Sigmund Freud ( 1856-1939)
Para Freud, a religião surgiu de uma necessidade de defesa contra as forças da natureza, como todas as outras realizações da civilização é uma neurose. No indivíduo, ela surge do desamparo. Esse desamparo é inicialmente o desamparo da criança, e posteriormente, o desamparo do adulto que a continua.
As idéias religiosas são ilusões porque, segundo Freud, seria realmente muito bom se existisse um Deus benevolente, que cuida de nós e que nos dá uma vida após a morte. Um Deus que fará justiça a todas as injustiças que há neste mundo, e que nos recompensará por todas as privações a que somos submetidos por causa da civilização. Na verdade, nós queremos acreditar que isso seja verdade. Essas crenças são ilusões pois derivam de desejos humanos, do nosso desejo de que as coisas realmente sejam assim.
CONCLUSÃO
Deus é a força do futuro, com isso queremos dizer que Ele é a resposta à situação fundamental do homem. Esta resposta não elimina, antes vivifica a criatividade humana. A fé em Deus confere ao ser humano o seu sentido último, como inspirador da ação humana. A esperança no futuro último possibilita projetos dentro da história, libertando-nos da angústia existência e enchendo-nos de coragem. É certo que as objeções feitas pelo ateu, muitas vezes, atingem compreensões errôneas de Deus, da religião e da fé. Deus como sentido ultimo não é tão mesquinho que cerceie a liberdade humana, mas antes promove as possibilidades naturais.

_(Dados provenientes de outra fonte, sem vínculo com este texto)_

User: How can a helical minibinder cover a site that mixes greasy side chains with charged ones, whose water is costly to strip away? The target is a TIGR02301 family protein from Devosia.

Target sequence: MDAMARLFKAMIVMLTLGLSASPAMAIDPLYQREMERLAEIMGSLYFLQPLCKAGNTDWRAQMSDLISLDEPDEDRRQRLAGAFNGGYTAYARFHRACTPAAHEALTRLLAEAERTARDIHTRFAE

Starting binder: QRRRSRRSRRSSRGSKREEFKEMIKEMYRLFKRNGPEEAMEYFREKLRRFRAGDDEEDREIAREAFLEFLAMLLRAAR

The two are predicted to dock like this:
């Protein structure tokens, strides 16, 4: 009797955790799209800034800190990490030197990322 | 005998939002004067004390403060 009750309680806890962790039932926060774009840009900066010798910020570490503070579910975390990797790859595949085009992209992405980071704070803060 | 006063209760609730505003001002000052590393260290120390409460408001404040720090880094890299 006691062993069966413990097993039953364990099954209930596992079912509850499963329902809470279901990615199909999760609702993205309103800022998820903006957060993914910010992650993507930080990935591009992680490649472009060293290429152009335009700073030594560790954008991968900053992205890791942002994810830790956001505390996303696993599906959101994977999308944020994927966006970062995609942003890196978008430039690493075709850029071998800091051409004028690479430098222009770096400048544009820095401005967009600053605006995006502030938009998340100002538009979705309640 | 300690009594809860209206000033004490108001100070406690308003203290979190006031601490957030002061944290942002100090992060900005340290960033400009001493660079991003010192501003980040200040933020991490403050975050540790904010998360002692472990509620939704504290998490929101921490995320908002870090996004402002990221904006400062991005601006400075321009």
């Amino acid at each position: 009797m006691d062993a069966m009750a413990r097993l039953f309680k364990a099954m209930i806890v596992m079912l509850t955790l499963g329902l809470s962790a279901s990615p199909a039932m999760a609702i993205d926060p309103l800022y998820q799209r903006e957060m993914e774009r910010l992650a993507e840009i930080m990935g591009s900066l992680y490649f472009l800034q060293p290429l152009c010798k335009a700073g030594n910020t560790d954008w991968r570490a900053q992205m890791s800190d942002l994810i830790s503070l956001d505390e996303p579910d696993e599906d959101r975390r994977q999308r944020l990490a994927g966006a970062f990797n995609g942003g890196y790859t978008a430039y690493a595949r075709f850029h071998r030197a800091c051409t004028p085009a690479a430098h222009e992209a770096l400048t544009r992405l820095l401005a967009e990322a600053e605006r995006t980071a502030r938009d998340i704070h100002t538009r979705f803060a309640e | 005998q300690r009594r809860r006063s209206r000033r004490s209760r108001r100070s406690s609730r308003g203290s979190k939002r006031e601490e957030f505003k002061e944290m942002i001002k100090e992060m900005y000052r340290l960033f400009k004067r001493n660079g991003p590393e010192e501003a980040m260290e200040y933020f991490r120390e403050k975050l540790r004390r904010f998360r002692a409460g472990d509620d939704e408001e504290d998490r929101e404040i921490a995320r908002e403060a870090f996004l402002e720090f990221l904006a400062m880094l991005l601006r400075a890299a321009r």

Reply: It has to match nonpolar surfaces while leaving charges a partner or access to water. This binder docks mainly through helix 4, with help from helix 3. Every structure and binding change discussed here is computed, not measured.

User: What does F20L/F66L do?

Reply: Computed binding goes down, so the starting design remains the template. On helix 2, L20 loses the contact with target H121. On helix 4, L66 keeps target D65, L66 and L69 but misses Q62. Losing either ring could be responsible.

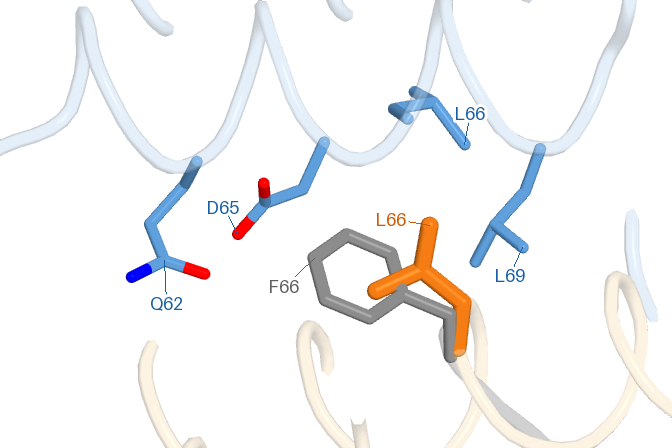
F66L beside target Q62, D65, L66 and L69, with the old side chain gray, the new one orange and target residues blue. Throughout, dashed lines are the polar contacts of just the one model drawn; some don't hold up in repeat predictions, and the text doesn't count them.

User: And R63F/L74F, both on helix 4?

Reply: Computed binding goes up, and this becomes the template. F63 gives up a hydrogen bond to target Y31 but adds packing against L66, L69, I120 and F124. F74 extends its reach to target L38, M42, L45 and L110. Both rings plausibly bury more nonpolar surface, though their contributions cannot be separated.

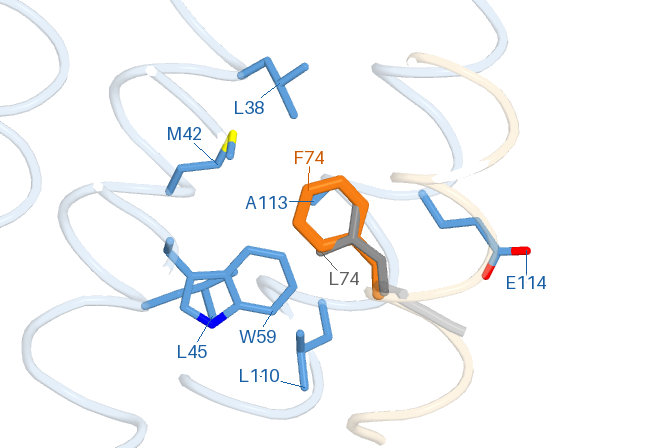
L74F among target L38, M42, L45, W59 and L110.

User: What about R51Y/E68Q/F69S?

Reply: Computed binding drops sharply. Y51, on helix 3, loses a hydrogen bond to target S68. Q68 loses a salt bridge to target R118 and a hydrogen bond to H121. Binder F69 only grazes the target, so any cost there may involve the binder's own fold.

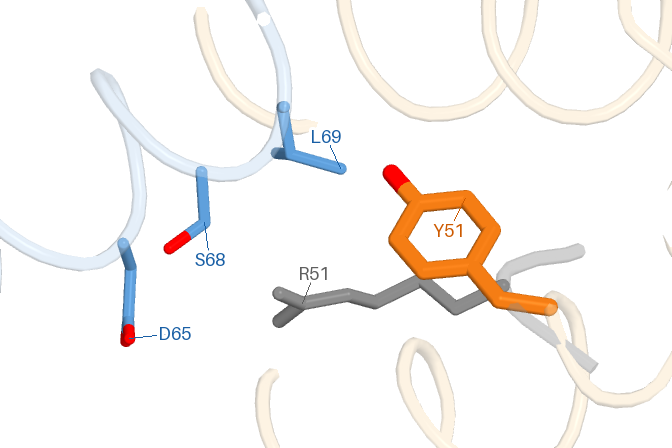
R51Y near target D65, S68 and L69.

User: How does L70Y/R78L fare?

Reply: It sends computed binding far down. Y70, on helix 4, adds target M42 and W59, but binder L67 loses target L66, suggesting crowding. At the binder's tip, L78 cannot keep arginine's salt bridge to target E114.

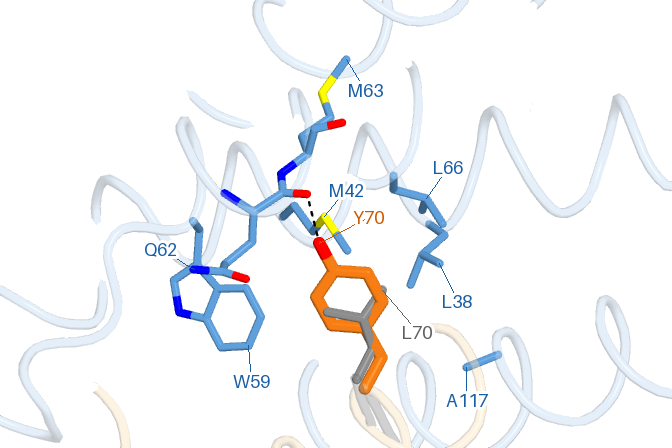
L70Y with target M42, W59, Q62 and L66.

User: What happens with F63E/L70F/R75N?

Por outro lado, caberá perguntar ao ateu se tem uma proposta melhor, uma resposta melhor para a busca do sentido do homem e da humanidade. Na discussão entre crença e ateísmo é preciso sair do nível das palavras. A discussão verdadeira é saber qual a atitude, a fé ou a descrença, faz mais justiça à realidade do homem. A fé reencontra seu lugar na experiência do homem, pois o que está em jogo é o próprio homem e sua esperança na história. Enfim, se é difícil crer em Deus, mais difícil é viver sem Ele.